APOBEC cytidine deaminases mutate cancer genomes by converting cytidines into uridines within ssDNA during replication. Although uracil DNA glycosylases limit APOBEC-induced mutation, it is unknown if subsequent base excision repair (BER) steps function on replication-associated ssDNA. Hence, we measured APOBEC3B-induced CAN1 mutation frequencies in yeast deficient in BER endonucleases or DNA damage tolerance proteins. Strains lacking Apn1, Apn2, Ntg1, Ntg2 or Rev3 displayed wild-type frequencies of APOBEC3B-induced canavanine resistance (CanR). However, strains without error-free lesion bypass proteins Ubc13, Mms2 and Mph1 displayed respective 4.9-, 2.8- and 7.8-fold higher frequency of APOBEC3B-induced CanR. These results indicate that mutations resulting from APOBEC activity are avoided by deoxyuridine conversion to abasic sites ahead of nascent lagging strand DNA synthesis and subsequent bypass by error-free template switching.
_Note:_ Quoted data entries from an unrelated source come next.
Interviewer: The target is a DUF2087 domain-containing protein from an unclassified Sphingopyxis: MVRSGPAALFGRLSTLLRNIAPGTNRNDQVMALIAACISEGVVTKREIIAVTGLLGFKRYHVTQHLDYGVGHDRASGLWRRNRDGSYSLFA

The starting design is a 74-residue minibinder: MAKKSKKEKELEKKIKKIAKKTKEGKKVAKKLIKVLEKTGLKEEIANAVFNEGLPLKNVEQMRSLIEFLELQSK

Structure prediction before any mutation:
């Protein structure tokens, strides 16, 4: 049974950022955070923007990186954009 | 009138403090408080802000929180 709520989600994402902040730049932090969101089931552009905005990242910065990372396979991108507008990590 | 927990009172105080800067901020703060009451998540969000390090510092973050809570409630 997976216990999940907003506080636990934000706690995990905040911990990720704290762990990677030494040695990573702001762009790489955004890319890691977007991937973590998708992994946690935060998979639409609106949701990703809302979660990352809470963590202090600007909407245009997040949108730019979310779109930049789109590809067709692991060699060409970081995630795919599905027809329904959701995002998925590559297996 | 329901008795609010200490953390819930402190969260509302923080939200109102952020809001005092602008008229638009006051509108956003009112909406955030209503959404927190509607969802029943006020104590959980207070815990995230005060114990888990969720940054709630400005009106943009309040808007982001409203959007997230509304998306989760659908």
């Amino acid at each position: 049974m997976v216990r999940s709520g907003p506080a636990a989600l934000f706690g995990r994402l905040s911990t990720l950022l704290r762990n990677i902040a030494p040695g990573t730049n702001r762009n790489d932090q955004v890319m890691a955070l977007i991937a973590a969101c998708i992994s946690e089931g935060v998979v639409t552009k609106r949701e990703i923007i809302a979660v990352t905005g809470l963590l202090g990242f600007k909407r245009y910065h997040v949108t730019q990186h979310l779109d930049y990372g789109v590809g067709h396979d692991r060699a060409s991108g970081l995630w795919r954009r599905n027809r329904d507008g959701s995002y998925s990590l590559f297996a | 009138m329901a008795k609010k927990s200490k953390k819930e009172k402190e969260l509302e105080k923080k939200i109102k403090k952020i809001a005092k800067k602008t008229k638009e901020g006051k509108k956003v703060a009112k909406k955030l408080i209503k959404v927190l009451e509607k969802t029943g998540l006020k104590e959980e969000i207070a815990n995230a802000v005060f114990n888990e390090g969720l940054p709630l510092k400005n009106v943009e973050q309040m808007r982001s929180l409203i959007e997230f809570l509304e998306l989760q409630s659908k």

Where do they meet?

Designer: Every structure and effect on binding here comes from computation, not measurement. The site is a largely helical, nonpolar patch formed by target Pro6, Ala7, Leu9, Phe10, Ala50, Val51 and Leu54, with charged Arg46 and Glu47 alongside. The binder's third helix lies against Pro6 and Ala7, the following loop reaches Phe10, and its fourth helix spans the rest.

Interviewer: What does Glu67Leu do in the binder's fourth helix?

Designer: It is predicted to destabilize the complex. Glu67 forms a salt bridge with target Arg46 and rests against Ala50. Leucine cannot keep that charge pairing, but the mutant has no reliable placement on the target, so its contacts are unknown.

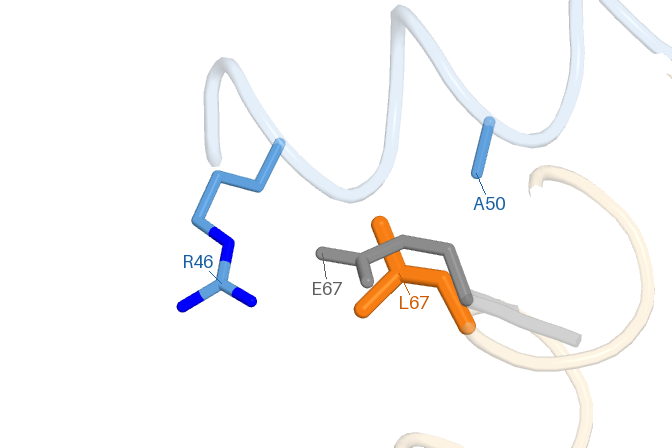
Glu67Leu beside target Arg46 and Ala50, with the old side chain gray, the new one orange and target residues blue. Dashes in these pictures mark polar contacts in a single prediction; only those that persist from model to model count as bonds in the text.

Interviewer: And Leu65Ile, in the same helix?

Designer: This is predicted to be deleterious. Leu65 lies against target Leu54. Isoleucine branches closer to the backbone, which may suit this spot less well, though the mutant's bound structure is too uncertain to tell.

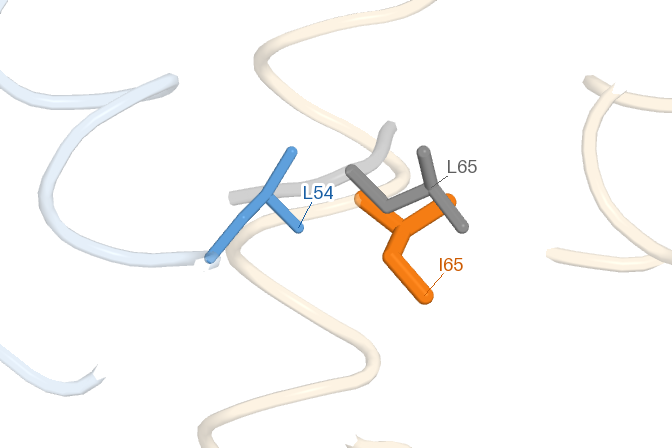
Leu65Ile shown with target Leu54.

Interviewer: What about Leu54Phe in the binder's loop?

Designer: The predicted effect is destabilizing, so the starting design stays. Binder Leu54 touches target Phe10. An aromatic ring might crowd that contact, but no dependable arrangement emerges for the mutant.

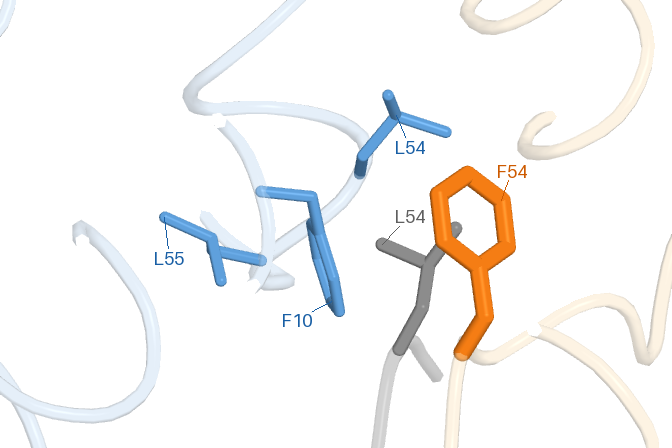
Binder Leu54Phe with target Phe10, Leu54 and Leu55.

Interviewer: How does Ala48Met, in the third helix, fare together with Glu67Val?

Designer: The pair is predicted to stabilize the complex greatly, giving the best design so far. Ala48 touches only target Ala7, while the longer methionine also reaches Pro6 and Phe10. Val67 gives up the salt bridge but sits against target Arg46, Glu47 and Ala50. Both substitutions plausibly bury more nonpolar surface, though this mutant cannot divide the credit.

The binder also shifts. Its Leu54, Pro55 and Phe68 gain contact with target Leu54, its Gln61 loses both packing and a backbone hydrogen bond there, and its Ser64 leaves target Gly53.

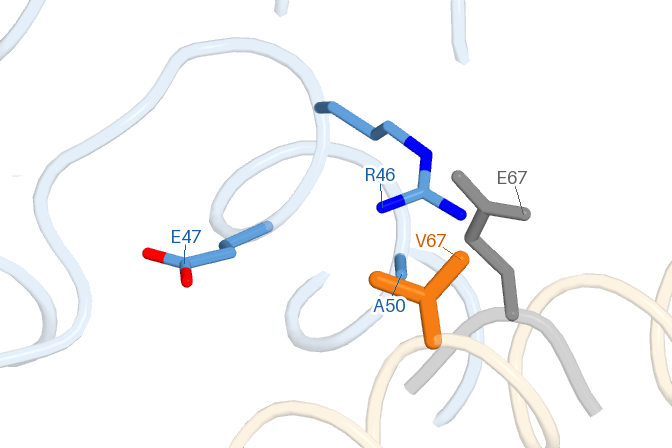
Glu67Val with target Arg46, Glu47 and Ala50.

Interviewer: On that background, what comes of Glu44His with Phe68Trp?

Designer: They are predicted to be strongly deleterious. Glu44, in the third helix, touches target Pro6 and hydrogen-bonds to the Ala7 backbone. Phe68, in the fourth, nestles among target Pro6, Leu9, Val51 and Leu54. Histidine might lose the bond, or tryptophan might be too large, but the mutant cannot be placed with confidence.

We found this mechanism also functions during telomere re-synthesis, but with a diminished requirement for Ubc13. Interestingly, reduction of G to C substitutions in Ubc13-deficient strains uncovered a previously unknown role of Ubc13 in controlling the activity of the translesion synthesis polymerase, Rev1. Our results highlight a novel mechanism for error-free bypass of deoxyuridines generated within ssDNA and suggest that the APOBEC mutation signature observed in cancer genomes may under-represent the genomic damage these enzymes induce.

Figure 1.

Reporters used in this study. (A) The CAN1 forward mutation reporter was placed 16 kb centromere proximal to the replication origin ARS216 on Chr II. This system has been previously shown to accumulate mutations predominantly through A3B-induced deamination during replication. During DNA replication the lagging strand template is exposed to A3B, resulting in targeted dC to dU deamination. This confers a mutation in CAN1 which allows the yeast to survive on selective canavanine media. Based upon the location of CAN1 to the centromere proximal side of ARS216, the bottom DNA strand of the gene is the lagging strand template. Thus, cytidine deamination occurs on the bottom strand, resulting in mutations at G bases (sequencing reports mutations relative to the top DNA strand). (B) The CAN1 forward mutation reporter was placed 7.5 kb from the end of the telomere of Chr V. This system contains the cdc13-1 mutant allele which uncaps telomeres at nonpermissive temperatures and halts the growth of Saccharomyces cerevisiae at G₂ phase following DNA replication. Following telomere uncapping, 5΄ to 3΄ resection initiates, resulting in the exposure of dC in ssDNA to A3B. When sequenced, the mutations in the re-synthesized strand are reported as mutations in dG.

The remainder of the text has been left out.